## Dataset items
☆ ☆ ☆

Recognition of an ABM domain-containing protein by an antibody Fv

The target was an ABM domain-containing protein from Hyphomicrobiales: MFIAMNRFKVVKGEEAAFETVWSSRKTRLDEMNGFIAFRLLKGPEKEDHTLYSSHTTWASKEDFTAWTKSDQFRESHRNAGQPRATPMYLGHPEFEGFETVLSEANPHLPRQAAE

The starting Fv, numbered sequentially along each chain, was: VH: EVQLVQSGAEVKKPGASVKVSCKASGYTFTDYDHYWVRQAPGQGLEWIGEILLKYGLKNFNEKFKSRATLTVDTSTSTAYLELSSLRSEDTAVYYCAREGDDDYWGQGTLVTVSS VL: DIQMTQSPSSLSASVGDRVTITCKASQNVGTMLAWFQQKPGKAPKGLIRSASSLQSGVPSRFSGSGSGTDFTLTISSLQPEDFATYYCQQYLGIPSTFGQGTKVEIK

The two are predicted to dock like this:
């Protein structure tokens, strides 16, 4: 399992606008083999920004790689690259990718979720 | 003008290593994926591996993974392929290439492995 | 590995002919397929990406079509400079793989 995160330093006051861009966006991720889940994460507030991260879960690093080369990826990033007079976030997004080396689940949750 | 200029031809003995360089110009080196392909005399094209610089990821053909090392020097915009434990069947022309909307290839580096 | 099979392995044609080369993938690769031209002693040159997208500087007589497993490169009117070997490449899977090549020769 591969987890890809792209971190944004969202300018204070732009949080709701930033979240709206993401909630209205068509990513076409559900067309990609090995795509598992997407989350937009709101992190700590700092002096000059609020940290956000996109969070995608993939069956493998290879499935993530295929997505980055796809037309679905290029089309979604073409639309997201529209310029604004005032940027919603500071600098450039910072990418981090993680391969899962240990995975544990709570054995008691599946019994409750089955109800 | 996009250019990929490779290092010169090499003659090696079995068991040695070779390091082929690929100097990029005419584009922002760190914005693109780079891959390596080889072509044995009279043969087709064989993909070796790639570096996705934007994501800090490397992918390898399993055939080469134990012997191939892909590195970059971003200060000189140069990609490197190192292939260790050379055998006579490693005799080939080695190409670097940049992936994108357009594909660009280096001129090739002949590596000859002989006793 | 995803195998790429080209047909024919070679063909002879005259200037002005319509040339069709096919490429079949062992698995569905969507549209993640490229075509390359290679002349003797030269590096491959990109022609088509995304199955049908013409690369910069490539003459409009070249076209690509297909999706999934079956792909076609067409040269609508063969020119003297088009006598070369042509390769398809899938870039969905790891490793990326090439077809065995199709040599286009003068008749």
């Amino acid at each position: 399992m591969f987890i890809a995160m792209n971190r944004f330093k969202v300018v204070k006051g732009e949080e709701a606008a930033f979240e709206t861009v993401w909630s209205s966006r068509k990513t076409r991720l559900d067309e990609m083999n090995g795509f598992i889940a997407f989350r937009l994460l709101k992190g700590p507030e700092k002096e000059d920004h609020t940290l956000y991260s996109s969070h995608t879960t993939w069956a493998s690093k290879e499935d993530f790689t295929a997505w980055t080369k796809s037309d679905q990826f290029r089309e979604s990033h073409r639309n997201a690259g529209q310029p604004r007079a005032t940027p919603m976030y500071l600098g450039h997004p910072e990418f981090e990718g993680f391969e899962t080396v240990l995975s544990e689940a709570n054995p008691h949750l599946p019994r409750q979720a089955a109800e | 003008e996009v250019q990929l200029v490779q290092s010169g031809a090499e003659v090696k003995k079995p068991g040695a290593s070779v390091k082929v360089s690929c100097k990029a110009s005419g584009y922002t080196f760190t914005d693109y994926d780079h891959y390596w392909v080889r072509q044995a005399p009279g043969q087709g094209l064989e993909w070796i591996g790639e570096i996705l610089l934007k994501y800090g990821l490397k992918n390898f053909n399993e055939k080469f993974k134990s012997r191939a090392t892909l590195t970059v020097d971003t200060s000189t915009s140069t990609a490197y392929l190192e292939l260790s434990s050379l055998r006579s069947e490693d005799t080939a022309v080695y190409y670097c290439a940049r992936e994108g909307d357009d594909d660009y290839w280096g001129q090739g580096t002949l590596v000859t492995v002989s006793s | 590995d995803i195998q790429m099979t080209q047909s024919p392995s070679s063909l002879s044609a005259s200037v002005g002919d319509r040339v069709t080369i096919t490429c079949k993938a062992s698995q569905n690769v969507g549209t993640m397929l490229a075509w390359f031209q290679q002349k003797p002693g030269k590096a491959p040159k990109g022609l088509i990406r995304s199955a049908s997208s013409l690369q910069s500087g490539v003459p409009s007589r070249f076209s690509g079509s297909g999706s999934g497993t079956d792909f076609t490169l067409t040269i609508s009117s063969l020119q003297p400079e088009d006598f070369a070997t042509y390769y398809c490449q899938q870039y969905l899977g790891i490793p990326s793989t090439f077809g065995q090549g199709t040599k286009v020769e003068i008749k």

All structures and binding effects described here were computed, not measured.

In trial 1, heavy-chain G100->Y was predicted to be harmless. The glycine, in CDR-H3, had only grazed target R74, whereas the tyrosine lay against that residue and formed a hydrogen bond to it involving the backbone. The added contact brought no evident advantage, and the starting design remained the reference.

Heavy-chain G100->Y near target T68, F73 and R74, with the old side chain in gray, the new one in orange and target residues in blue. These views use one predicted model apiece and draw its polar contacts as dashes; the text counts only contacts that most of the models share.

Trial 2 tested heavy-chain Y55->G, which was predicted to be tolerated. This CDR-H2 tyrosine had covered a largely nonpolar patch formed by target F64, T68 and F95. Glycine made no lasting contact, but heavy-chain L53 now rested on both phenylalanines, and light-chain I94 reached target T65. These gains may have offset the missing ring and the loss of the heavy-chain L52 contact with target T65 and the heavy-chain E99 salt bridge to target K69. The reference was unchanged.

☆ ☆ ☆

## Exercise directions
Each line must be set down again exactly as above, with no line omitted.

## Task response
Recognition of an ABM domain-containing protein by an antibody Fv

The target was an ABM domain-containing protein from Hyphomicrobiales: MFIAMNRFKVVKGEEAAFETVWSSRKTRLDEMNGFIAFRLLKGPEKEDHTLYSSHTTWASKEDFTAWTKSDQFRESHRNAGQPRATPMYLGHPEFEGFETVLSEANPHLPRQAAE

The starting Fv, numbered sequentially along each chain, was: VH: EVQLVQSGAEVKKPGASVKVSCKASGYTFTDYDHYWVRQAPGQGLEWIGEILLKYGLKNFNEKFKSRATLTVDTSTSTAYLELSSLRSEDTAVYYCAREGDDDYWGQGTLVTVSS VL: DIQMTQSPSSLSASVGDRVTITCKASQNVGTMLAWFQQKPGKAPKGLIRSASSLQSGVPSRFSGSGSGTDFTLTISSLQPEDFATYYCQQYLGIPSTFGQGTKVEIK

The two are predicted to dock like this:
């Protein structure tokens, strides 16, 4: 399992606008083999920004790689690259990718979720 | 003008290593994926591996993974392929290439492995 | 590995002919397929990406079509400079793989 995160330093006051861009966006991720889940994460507030991260879960690093080369990826990033007079976030997004080396689940949750 | 200029031809003995360089110009080196392909005399094209610089990821053909090392020097915009434990069947022309909307290839580096 | 099979392995044609080369993938690769031209002693040159997208500087007589497993490169009117070997490449899977090549020769 591969987890890809792209971190944004969202300018204070732009949080709701930033979240709206993401909630209205068509990513076409559900067309990609090995795509598992997407989350937009709101992190700590700092002096000059609020940290956000996109969070995608993939069956493998290879499935993530295929997505980055796809037309679905290029089309979604073409639309997201529209310029604004005032940027919603500071600098450039910072990418981090993680391969899962240990995975544990709570054995008691599946019994409750089955109800 | 996009250019990929490779290092010169090499003659090696079995068991040695070779390091082929690929100097990029005419584009922002760190914005693109780079891959390596080889072509044995009279043969087709064989993909070796790639570096996705934007994501800090490397992918390898399993055939080469134990012997191939892909590195970059971003200060000189140069990609490197190192292939260790050379055998006579490693005799080939080695190409670097940049992936994108357009594909660009280096001129090739002949590596000859002989006793 | 995803195998790429080209047909024919070679063909002879005259200037002005319509040339069709096919490429079949062992698995569905969507549209993640490229075509390359290679002349003797030269590096491959990109022609088509995304199955049908013409690369910069490539003459409009070249076209690509297909999706999934079956792909076609067409040269609508063969020119003297088009006598070369042509390769398809899938870039969905790891490793990326090439077809065995199709040599286009003068008749």
């Amino acid at each position: 399992m591969f987890i890809a995160m792209n971190r944004f330093k969202v300018v204070k006051g732009e949080e709701a606008a930033f979240e709206t861009v993401w909630s209205s966006r068509k990513t076409r991720l559900d067309e990609m083999n090995g795509f598992i889940a997407f989350r937009l994460l709101k992190g700590p507030e700092k002096e000059d920004h609020t940290l956000y991260s996109s969070h995608t879960t993939w069956a493998s690093k290879e499935d993530f790689t295929a997505w980055t080369k796809s037309d679905q990826f290029r089309e979604s990033h073409r639309n997201a690259g529209q310029p604004r007079a005032t940027p919603m976030y500071l600098g450039h997004p910072e990418f981090e990718g993680f391969e899962t080396v240990l995975s544990e689940a709570n054995p008691h949750l599946p019994r409750q979720a089955a109800e | 003008e996009v250019q990929l200029v490779q290092s010169g031809a090499e003659v090696k003995k079995p068991g040695a290593s070779v390091k082929v360089s690929c100097k990029a110009s005419g584009y922002t080196f760190t914005d693109y994926d780079h891959y390596w392909v080889r072509q044995a005399p009279g043969q087709g094209l064989e993909w070796i591996g790639e570096i996705l610089l934007k994501y800090g990821l490397k992918n390898f053909n399993e055939k080469f993974k134990s012997r191939a090392t892909l590195t970059v020097d971003t200060s000189t915009s140069t990609a490197y392929l190192e292939l260790s434990s050379l055998r006579s069947e490693d005799t080939a022309v080695y190409y670097c290439a940049r992936e994108g909307d357009d594909d660009y290839w280096g001129q090739g580096t002949l590596v000859t492995v002989s006793s | 590995d995803i195998q790429m099979t080209q047909s024919p392995s070679s063909l002879s044609a005259s200037v002005g002919d319509r040339v069709t080369i096919t490429c079949k993938a062992s698995q569905n690769v969507g549209t993640m397929l490229a075509w390359f031209q290679q002349k003797p002693g030269k590096a491959p040159k990109g022609l088509i990406r995304s199955a049908s997208s013409l690369q910069s500087g490539v003459p409009s007589r070249f076209s690509g079509s297909g999706s999934g497993t079956d792909f076609t490169l067409t040269i609508s009117s063969l020119q003297p400079e088009d006598f070369a070997t042509y390769y398809c490449q899938q870039y969905l899977g790891i490793p990326s793989t090439f077809g065995q090549g199709t040599k286009v020769e003068i008749k």

All structures and binding effects described here were computed, not measured.

In trial 1, heavy-chain G100->Y was predicted to be harmless. The glycine, in CDR-H3, had only grazed target R74, whereas the tyrosine lay against that residue and formed a hydrogen bond to it involving the backbone. The added contact brought no evident advantage, and the starting design remained the reference.

Heavy-chain G100->Y near target T68, F73 and R74, with the old side chain in gray, the new one in orange and target residues in blue. These views use one predicted model apiece and draw its polar contacts as dashes; the text counts only contacts that most of the models share.

Trial 2 tested heavy-chain Y55->G, which was predicted to be tolerated. This CDR-H2 tyrosine had covered a largely nonpolar patch formed by target F64, T68 and F95. Glycine made no lasting contact, but heavy-chain L53 now rested on both phenylalanines, and light-chain I94 reached target T65. These gains may have offset the missing ring and the loss of the heavy-chain L52 contact with target T65 and the heavy-chain E99 salt bridge to target K69. The reference was unchanged.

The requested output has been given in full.